── Data provided
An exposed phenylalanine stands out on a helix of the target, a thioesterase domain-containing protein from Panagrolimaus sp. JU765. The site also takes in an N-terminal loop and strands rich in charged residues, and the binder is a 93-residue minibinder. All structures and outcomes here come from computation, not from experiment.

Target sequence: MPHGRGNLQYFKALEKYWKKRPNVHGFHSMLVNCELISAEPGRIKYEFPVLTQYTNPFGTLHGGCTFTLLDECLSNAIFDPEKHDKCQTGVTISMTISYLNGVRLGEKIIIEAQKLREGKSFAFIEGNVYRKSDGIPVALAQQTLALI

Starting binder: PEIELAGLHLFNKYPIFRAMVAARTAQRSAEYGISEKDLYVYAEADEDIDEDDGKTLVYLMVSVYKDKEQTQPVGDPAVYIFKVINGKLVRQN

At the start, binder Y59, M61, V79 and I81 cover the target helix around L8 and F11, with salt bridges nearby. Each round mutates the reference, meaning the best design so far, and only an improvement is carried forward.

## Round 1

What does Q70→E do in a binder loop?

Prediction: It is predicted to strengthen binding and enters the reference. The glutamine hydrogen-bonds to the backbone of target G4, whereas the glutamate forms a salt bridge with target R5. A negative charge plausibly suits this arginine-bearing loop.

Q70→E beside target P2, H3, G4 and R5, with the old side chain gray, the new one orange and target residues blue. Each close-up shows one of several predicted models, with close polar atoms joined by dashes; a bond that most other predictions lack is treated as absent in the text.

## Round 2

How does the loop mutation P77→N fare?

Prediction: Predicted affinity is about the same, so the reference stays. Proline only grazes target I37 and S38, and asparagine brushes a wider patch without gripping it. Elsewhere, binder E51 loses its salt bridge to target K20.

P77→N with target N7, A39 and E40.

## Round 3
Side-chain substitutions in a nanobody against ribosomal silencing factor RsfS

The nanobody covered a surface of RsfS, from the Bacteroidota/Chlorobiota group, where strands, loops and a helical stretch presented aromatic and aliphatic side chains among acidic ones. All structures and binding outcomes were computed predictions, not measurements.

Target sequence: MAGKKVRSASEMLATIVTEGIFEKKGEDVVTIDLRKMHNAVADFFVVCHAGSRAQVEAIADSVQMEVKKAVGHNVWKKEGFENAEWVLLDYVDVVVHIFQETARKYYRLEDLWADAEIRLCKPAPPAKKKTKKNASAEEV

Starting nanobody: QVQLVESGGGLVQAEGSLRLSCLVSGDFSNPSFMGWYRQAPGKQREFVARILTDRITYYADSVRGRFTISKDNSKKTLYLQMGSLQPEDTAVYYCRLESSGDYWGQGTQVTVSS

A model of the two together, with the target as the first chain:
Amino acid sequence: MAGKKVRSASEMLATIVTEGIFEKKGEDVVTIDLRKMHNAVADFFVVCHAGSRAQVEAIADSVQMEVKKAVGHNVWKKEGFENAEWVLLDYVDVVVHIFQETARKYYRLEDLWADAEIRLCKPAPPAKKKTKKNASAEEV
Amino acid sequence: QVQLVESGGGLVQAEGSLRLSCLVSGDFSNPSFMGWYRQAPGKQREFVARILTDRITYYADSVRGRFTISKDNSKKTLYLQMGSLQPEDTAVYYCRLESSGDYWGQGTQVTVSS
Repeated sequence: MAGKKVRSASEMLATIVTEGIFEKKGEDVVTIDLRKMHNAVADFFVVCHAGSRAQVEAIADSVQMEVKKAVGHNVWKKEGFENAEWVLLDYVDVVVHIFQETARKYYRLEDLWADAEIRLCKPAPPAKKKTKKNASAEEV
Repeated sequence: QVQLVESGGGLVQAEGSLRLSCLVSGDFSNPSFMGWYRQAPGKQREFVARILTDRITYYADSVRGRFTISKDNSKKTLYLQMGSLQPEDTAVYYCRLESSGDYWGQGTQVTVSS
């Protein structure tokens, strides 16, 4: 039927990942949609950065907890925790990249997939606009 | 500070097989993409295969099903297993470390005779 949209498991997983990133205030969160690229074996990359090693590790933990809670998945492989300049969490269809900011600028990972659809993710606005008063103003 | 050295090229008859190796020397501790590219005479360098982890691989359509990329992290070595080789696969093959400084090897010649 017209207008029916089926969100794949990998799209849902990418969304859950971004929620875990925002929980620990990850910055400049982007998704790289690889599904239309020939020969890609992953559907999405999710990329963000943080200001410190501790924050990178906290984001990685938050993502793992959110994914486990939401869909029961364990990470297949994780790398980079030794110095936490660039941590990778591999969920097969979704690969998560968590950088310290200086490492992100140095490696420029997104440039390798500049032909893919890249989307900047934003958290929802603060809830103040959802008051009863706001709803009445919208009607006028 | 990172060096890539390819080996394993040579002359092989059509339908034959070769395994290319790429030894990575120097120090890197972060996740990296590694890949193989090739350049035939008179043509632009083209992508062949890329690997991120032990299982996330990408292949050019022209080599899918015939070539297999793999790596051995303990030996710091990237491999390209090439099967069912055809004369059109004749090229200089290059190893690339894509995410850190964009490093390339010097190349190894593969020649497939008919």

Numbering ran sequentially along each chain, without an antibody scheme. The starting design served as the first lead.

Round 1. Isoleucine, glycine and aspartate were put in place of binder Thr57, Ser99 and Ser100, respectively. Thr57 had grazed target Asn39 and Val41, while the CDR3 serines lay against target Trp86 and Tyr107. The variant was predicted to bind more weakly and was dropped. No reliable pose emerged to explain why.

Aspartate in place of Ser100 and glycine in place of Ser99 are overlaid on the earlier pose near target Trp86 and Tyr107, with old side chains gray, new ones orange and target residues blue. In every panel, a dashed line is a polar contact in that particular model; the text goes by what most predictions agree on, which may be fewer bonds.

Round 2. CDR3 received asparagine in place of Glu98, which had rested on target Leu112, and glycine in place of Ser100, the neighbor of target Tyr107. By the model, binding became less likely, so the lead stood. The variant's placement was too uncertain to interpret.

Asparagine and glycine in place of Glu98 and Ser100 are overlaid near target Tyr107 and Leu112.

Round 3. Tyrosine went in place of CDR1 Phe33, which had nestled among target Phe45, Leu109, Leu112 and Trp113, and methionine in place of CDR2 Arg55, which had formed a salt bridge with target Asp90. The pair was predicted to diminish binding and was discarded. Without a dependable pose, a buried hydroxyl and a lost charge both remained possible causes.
────
Your instructions:
Copy out the lines of the data where the string "bonds" occurs.

Response to this task:
Prediction: It is predicted to strengthen binding and enters the reference. The glutamine hydrogen-bonds to the backbone of target G4, whereas the glutamate forms a salt bridge with target R5. A negative charge plausibly suits this arginine-bearing loop.
Aspartate in place of Ser100 and glycine in place of Ser99 are overlaid on the earlier pose near target Trp86 and Tyr107, with old side chains gray, new ones orange and target residues blue. In every panel, a dashed line is a polar contact in that particular model; the text goes by what most predictions agree on, which may be fewer bonds.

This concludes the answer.